THE DATA —
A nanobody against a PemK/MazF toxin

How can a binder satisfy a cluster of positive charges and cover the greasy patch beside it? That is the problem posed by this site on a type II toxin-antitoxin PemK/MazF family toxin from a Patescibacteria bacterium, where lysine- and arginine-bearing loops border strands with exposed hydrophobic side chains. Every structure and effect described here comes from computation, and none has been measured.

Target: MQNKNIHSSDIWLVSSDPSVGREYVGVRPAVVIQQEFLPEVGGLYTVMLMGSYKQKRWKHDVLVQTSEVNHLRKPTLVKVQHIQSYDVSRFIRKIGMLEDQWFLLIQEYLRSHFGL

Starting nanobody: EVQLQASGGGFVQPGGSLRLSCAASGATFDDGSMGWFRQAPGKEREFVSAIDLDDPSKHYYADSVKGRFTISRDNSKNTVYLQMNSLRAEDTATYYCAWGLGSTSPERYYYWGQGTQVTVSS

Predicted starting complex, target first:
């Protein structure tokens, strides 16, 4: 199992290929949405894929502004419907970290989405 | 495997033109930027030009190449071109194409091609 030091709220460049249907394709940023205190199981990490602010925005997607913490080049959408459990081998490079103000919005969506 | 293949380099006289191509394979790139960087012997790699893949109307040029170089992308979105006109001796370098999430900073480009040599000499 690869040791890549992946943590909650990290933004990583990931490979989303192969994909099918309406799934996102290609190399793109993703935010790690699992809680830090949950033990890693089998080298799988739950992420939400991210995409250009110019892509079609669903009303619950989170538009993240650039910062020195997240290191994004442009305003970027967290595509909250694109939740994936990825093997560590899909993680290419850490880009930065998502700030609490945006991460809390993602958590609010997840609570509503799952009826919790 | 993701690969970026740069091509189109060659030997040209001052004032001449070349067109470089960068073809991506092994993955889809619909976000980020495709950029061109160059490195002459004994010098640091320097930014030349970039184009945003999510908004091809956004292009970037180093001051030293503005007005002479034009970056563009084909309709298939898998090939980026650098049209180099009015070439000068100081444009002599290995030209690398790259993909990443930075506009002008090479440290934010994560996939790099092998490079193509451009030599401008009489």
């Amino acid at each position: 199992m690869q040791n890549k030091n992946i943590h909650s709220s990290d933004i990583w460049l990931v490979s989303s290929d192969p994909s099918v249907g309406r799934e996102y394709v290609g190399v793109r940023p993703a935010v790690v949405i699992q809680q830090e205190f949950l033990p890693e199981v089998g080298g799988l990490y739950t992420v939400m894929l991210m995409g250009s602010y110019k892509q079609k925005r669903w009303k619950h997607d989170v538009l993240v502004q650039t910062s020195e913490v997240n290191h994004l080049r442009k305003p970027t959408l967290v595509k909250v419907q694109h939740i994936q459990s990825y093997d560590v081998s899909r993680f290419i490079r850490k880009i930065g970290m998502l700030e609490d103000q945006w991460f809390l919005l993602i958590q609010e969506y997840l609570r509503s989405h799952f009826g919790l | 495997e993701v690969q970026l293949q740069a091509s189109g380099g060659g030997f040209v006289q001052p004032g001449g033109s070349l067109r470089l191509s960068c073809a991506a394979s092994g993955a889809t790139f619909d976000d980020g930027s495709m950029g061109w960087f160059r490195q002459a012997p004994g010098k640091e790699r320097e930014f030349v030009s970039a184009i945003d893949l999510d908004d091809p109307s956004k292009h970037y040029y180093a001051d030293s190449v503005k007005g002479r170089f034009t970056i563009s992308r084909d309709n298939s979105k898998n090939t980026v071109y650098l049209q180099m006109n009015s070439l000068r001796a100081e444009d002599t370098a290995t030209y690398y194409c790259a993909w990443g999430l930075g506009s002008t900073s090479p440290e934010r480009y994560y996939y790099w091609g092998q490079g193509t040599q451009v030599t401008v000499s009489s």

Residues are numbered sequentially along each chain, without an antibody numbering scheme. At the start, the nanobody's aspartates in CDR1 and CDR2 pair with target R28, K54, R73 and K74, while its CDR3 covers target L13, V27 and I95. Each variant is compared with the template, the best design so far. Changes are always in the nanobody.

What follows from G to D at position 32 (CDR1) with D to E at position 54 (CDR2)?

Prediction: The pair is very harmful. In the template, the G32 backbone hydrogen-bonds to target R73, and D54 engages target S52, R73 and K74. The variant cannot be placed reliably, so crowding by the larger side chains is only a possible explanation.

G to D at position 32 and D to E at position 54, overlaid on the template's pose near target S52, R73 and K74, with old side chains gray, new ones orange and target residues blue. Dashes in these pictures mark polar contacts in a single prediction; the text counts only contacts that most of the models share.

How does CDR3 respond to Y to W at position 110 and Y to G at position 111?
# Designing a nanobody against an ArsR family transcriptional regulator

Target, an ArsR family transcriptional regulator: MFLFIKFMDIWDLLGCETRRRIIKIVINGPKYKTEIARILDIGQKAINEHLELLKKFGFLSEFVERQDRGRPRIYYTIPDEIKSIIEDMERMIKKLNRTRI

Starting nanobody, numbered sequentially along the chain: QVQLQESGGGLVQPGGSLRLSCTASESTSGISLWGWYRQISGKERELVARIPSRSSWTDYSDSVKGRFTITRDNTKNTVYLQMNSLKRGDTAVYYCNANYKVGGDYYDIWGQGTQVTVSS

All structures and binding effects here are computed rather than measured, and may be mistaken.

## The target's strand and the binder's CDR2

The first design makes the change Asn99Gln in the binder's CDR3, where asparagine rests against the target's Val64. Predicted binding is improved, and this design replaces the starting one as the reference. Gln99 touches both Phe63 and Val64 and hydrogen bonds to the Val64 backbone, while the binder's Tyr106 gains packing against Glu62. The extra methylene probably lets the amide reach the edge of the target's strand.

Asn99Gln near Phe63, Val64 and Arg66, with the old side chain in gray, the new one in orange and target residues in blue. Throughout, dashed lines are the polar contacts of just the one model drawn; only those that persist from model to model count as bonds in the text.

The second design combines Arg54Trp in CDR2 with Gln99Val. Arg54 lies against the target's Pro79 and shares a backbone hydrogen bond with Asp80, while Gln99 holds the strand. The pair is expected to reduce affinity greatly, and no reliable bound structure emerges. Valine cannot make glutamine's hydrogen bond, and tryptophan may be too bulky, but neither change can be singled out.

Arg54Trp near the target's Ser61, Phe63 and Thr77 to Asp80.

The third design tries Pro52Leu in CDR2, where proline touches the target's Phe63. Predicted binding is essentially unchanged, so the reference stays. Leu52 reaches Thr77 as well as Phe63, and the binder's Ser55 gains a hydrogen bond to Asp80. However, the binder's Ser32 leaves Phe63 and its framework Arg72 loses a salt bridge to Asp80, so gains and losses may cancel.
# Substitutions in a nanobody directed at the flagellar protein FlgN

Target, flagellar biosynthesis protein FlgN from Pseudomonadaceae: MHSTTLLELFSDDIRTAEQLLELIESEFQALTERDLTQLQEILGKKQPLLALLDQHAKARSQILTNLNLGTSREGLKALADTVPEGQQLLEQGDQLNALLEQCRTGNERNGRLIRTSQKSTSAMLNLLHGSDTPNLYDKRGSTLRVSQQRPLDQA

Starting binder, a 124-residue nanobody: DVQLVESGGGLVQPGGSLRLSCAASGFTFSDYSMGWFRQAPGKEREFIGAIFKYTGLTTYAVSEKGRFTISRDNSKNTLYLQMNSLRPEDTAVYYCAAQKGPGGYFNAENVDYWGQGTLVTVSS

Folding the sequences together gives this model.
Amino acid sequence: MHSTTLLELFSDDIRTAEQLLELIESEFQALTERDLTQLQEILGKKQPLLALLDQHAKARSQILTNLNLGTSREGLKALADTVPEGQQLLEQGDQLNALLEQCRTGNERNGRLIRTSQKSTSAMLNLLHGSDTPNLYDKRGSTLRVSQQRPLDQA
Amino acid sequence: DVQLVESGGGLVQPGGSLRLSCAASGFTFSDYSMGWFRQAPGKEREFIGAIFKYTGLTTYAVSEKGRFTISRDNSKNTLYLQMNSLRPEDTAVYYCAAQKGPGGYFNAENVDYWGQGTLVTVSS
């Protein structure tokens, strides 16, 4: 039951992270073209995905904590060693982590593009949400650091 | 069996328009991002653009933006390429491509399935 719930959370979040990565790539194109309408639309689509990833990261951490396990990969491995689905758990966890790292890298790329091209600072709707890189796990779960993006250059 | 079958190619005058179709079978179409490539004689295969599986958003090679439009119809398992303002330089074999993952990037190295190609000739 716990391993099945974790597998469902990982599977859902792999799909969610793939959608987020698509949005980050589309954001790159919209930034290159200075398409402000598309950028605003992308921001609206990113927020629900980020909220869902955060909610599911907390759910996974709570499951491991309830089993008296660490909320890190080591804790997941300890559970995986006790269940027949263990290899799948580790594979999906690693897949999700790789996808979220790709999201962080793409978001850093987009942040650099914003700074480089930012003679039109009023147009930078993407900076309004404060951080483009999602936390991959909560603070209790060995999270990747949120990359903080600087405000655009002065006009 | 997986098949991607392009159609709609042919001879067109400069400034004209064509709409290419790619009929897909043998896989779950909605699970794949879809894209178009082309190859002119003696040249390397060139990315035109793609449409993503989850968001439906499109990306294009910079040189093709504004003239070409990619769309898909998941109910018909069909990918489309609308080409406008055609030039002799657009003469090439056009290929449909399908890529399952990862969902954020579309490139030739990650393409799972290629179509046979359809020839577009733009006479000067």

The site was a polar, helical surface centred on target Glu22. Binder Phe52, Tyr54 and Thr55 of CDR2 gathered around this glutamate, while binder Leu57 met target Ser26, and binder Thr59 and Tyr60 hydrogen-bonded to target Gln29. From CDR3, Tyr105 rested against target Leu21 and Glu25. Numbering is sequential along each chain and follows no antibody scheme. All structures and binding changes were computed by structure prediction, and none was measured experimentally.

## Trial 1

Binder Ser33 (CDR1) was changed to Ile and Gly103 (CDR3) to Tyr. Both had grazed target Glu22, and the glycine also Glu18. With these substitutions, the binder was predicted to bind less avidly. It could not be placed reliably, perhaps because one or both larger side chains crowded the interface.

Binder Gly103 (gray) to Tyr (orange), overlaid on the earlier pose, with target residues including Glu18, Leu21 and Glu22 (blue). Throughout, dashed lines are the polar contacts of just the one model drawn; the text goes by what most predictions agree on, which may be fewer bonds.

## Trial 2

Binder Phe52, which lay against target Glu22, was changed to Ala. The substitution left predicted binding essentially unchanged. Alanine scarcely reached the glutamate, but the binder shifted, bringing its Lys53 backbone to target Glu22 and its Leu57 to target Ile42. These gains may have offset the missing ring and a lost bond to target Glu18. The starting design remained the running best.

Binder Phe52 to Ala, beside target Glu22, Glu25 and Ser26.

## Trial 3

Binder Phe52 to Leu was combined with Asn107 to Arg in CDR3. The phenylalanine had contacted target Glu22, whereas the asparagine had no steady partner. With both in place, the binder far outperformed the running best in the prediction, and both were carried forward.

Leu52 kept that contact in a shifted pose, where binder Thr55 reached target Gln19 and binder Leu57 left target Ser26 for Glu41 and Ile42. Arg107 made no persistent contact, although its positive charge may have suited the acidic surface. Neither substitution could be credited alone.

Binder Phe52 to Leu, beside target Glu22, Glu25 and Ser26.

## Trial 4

ASSIGNMENT — Whenever "numbered" shows up in a line of the listing, copy that whole line.

EXERCISE OUTPUT —
Residues are numbered sequentially along each chain, without an antibody numbering scheme. At the start, the nanobody's aspartates in CDR1 and CDR2 pair with target R28, K54, R73 and K74, while its CDR3 covers target L13, V27 and I95. Each variant is compared with the template, the best design so far. Changes are always in the nanobody.
Starting nanobody, numbered sequentially along the chain: QVQLQESGGGLVQPGGSLRLSCTASESTSGISLWGWYRQISGKERELVARIPSRSSWTDYSDSVKGRFTITRDNTKNTVYLQMNSLKRGDTAVYYCNANYKVGGDYYDIWGQGTQVTVSS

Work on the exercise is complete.